= Supplied data =
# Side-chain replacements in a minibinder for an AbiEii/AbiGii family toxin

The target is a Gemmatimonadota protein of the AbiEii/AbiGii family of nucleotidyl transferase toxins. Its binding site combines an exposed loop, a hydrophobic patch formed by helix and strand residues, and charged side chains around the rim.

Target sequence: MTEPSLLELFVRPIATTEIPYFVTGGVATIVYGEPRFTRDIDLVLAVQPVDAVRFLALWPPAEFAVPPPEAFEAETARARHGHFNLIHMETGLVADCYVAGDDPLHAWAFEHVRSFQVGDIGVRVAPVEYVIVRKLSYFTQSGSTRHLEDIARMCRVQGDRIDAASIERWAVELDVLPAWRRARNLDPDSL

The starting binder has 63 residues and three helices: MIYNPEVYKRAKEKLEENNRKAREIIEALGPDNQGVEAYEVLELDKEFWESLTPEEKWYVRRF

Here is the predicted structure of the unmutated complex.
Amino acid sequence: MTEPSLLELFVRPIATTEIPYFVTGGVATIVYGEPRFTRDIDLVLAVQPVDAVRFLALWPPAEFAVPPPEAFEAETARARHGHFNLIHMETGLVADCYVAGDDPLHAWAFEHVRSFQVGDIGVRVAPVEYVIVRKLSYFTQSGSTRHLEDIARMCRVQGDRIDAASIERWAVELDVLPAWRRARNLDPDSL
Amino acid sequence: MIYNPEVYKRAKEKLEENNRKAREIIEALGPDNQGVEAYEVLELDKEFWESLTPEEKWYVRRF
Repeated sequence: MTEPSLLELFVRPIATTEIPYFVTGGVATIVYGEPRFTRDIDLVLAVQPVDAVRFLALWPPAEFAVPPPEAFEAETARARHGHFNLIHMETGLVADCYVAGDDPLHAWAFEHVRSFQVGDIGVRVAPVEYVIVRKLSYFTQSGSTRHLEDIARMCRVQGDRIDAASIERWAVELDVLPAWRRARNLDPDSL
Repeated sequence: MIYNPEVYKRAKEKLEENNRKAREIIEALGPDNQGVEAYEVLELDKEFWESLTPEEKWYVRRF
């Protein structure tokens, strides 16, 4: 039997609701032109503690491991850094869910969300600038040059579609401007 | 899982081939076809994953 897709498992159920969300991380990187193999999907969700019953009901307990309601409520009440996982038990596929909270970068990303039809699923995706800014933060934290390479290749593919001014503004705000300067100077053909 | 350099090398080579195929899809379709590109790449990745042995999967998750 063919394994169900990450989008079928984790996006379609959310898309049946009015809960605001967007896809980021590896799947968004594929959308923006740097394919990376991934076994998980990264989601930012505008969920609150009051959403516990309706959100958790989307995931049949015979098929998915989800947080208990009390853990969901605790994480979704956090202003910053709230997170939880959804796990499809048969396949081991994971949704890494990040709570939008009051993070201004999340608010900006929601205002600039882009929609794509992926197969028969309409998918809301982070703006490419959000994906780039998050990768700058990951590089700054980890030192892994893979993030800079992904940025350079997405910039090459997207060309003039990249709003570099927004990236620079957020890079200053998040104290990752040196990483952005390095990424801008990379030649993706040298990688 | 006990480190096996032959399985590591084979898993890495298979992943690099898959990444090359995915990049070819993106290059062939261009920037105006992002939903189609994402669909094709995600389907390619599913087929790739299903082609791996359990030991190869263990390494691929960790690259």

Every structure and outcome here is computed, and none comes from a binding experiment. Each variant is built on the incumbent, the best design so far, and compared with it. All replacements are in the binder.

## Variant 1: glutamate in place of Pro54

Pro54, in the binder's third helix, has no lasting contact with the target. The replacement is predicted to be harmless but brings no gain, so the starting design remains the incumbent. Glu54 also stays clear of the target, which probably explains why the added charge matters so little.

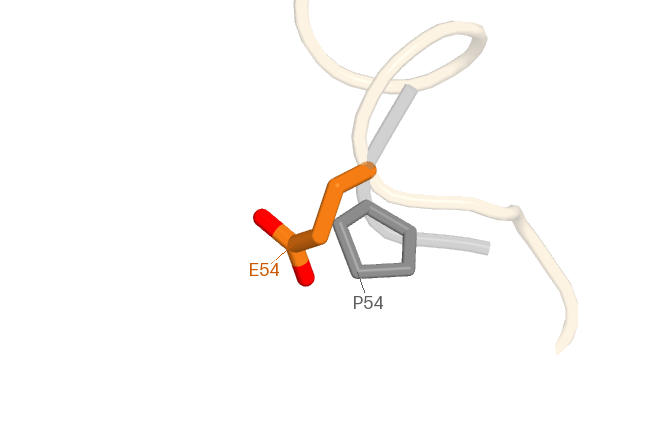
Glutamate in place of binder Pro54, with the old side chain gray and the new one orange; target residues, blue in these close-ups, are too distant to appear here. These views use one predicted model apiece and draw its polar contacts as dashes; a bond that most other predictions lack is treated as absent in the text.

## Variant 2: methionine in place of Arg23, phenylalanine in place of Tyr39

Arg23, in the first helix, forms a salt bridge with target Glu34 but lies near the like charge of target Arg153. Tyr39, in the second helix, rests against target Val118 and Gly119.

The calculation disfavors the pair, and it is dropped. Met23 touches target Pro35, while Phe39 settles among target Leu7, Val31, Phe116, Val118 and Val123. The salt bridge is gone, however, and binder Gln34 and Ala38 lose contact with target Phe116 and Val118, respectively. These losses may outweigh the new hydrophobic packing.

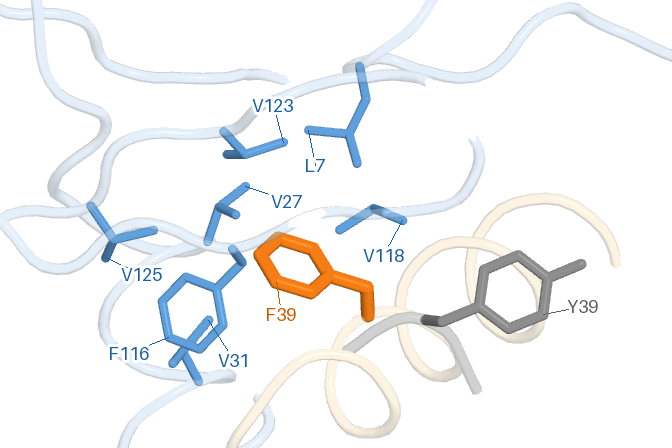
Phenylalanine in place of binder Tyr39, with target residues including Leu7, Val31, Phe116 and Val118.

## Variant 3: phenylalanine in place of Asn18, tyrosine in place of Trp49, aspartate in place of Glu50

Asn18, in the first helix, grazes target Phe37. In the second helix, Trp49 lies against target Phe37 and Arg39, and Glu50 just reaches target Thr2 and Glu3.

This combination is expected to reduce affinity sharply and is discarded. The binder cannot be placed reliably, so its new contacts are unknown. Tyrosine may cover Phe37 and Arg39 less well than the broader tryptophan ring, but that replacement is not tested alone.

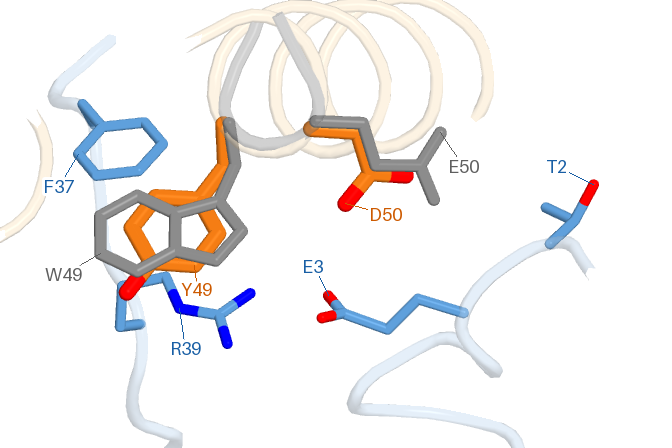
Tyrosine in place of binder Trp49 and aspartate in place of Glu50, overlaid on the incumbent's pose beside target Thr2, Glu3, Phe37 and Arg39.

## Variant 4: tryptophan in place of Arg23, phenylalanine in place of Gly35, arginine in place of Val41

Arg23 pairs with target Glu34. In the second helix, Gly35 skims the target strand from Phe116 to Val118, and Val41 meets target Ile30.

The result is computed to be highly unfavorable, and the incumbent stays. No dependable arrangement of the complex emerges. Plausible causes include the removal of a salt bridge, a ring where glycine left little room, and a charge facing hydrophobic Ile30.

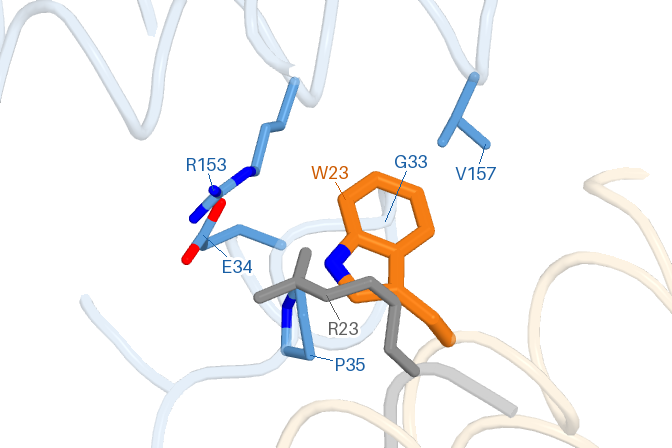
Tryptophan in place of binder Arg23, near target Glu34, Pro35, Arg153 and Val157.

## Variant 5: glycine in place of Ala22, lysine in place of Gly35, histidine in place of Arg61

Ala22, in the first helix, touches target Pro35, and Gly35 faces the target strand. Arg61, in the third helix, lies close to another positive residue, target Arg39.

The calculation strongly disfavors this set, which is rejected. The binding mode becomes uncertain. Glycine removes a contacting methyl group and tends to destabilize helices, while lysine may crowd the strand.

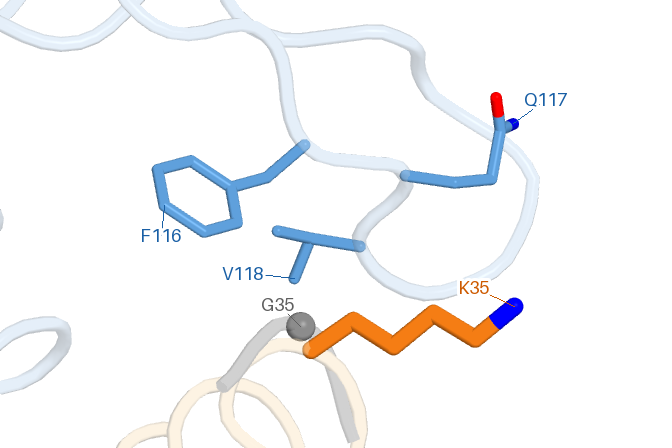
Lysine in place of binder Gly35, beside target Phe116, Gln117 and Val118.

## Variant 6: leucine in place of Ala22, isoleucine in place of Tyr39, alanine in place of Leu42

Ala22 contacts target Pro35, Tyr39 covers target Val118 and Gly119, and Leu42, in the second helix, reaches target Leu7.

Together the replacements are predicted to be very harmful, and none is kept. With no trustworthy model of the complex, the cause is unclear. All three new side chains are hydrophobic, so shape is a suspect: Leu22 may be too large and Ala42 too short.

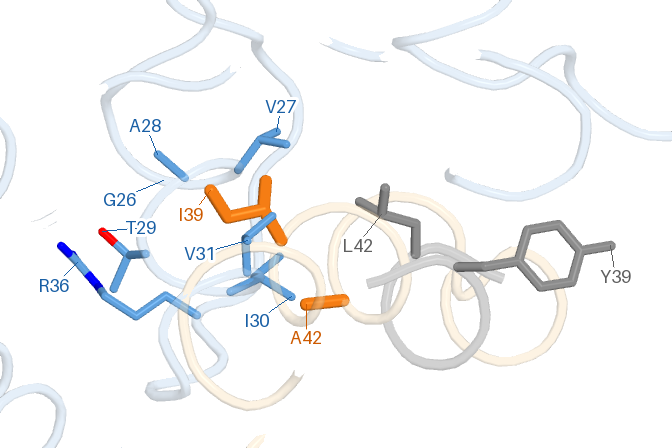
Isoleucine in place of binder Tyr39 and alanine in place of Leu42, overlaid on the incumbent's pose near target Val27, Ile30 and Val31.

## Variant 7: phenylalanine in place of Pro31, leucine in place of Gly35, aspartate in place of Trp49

= Prompt =
Would you write out each entry word for word and omit the images?

= Finished task =
# Side-chain replacements in a minibinder for an AbiEii/AbiGii family toxin

The target is a Gemmatimonadota protein of the AbiEii/AbiGii family of nucleotidyl transferase toxins. Its binding site combines an exposed loop, a hydrophobic patch formed by helix and strand residues, and charged side chains around the rim.

Target sequence: MTEPSLLELFVRPIATTEIPYFVTGGVATIVYGEPRFTRDIDLVLAVQPVDAVRFLALWPPAEFAVPPPEAFEAETARARHGHFNLIHMETGLVADCYVAGDDPLHAWAFEHVRSFQVGDIGVRVAPVEYVIVRKLSYFTQSGSTRHLEDIARMCRVQGDRIDAASIERWAVELDVLPAWRRARNLDPDSL

The starting binder has 63 residues and three helices: MIYNPEVYKRAKEKLEENNRKAREIIEALGPDNQGVEAYEVLELDKEFWESLTPEEKWYVRRF

Here is the predicted structure of the unmutated complex.
Amino acid sequence: MTEPSLLELFVRPIATTEIPYFVTGGVATIVYGEPRFTRDIDLVLAVQPVDAVRFLALWPPAEFAVPPPEAFEAETARARHGHFNLIHMETGLVADCYVAGDDPLHAWAFEHVRSFQVGDIGVRVAPVEYVIVRKLSYFTQSGSTRHLEDIARMCRVQGDRIDAASIERWAVELDVLPAWRRARNLDPDSL
Amino acid sequence: MIYNPEVYKRAKEKLEENNRKAREIIEALGPDNQGVEAYEVLELDKEFWESLTPEEKWYVRRF
Repeated sequence: MTEPSLLELFVRPIATTEIPYFVTGGVATIVYGEPRFTRDIDLVLAVQPVDAVRFLALWPPAEFAVPPPEAFEAETARARHGHFNLIHMETGLVADCYVAGDDPLHAWAFEHVRSFQVGDIGVRVAPVEYVIVRKLSYFTQSGSTRHLEDIARMCRVQGDRIDAASIERWAVELDVLPAWRRARNLDPDSL
Repeated sequence: MIYNPEVYKRAKEKLEENNRKAREIIEALGPDNQGVEAYEVLELDKEFWESLTPEEKWYVRRF
């Protein structure tokens, strides 16, 4: 039997609701032109503690491991850094869910969300600038040059579609401007 | 899982081939076809994953 897709498992159920969300991380990187193999999907969700019953009901307990309601409520009440996982038990596929909270970068990303039809699923995706800014933060934290390479290749593919001014503004705000300067100077053909 | 350099090398080579195929899809379709590109790449990745042995999967998750 063919394994169900990450989008079928984790996006379609959310898309049946009015809960605001967007896809980021590896799947968004594929959308923006740097394919990376991934076994998980990264989601930012505008969920609150009051959403516990309706959100958790989307995931049949015979098929998915989800947080208990009390853990969901605790994480979704956090202003910053709230997170939880959804796990499809048969396949081991994971949704890494990040709570939008009051993070201004999340608010900006929601205002600039882009929609794509992926197969028969309409998918809301982070703006490419959000994906780039998050990768700058990951590089700054980890030192892994893979993030800079992904940025350079997405910039090459997207060309003039990249709003570099927004990236620079957020890079200053998040104290990752040196990483952005390095990424801008990379030649993706040298990688 | 006990480190096996032959399985590591084979898993890495298979992943690099898959990444090359995915990049070819993106290059062939261009920037105006992002939903189609994402669909094709995600389907390619599913087929790739299903082609791996359990030991190869263990390494691929960790690259």

Every structure and outcome here is computed, and none comes from a binding experiment. Each variant is built on the incumbent, the best design so far, and compared with it. All replacements are in the binder.

## Variant 1: glutamate in place of Pro54

Pro54, in the binder's third helix, has no lasting contact with the target. The replacement is predicted to be harmless but brings no gain, so the starting design remains the incumbent. Glu54 also stays clear of the target, which probably explains why the added charge matters so little.

Glutamate in place of binder Pro54, with the old side chain gray and the new one orange; target residues, blue in these close-ups, are too distant to appear here. These views use one predicted model apiece and draw its polar contacts as dashes; a bond that most other predictions lack is treated as absent in the text.

## Variant 2: methionine in place of Arg23, phenylalanine in place of Tyr39

Arg23, in the first helix, forms a salt bridge with target Glu34 but lies near the like charge of target Arg153. Tyr39, in the second helix, rests against target Val118 and Gly119.

The calculation disfavors the pair, and it is dropped. Met23 touches target Pro35, while Phe39 settles among target Leu7, Val31, Phe116, Val118 and Val123. The salt bridge is gone, however, and binder Gln34 and Ala38 lose contact with target Phe116 and Val118, respectively. These losses may outweigh the new hydrophobic packing.

Phenylalanine in place of binder Tyr39, with target residues including Leu7, Val31, Phe116 and Val118.

## Variant 3: phenylalanine in place of Asn18, tyrosine in place of Trp49, aspartate in place of Glu50

Asn18, in the first helix, grazes target Phe37. In the second helix, Trp49 lies against target Phe37 and Arg39, and Glu50 just reaches target Thr2 and Glu3.

This combination is expected to reduce affinity sharply and is discarded. The binder cannot be placed reliably, so its new contacts are unknown. Tyrosine may cover Phe37 and Arg39 less well than the broader tryptophan ring, but that replacement is not tested alone.

Tyrosine in place of binder Trp49 and aspartate in place of Glu50, overlaid on the incumbent's pose beside target Thr2, Glu3, Phe37 and Arg39.

## Variant 4: tryptophan in place of Arg23, phenylalanine in place of Gly35, arginine in place of Val41

Arg23 pairs with target Glu34. In the second helix, Gly35 skims the target strand from Phe116 to Val118, and Val41 meets target Ile30.

The result is computed to be highly unfavorable, and the incumbent stays. No dependable arrangement of the complex emerges. Plausible causes include the removal of a salt bridge, a ring where glycine left little room, and a charge facing hydrophobic Ile30.

Tryptophan in place of binder Arg23, near target Glu34, Pro35, Arg153 and Val157.

## Variant 5: glycine in place of Ala22, lysine in place of Gly35, histidine in place of Arg61

Ala22, in the first helix, touches target Pro35, and Gly35 faces the target strand. Arg61, in the third helix, lies close to another positive residue, target Arg39.

The calculation strongly disfavors this set, which is rejected. The binding mode becomes uncertain. Glycine removes a contacting methyl group and tends to destabilize helices, while lysine may crowd the strand.

Lysine in place of binder Gly35, beside target Phe116, Gln117 and Val118.

## Variant 6: leucine in place of Ala22, isoleucine in place of Tyr39, alanine in place of Leu42

Ala22 contacts target Pro35, Tyr39 covers target Val118 and Gly119, and Leu42, in the second helix, reaches target Leu7.

Together the replacements are predicted to be very harmful, and none is kept. With no trustworthy model of the complex, the cause is unclear. All three new side chains are hydrophobic, so shape is a suspect: Leu22 may be too large and Ala42 too short.

Isoleucine in place of binder Tyr39 and alanine in place of Leu42, overlaid on the incumbent's pose near target Val27, Ile30 and Val31.

## Variant 7: phenylalanine in place of Pro31, leucine in place of Gly35, aspartate in place of Trp49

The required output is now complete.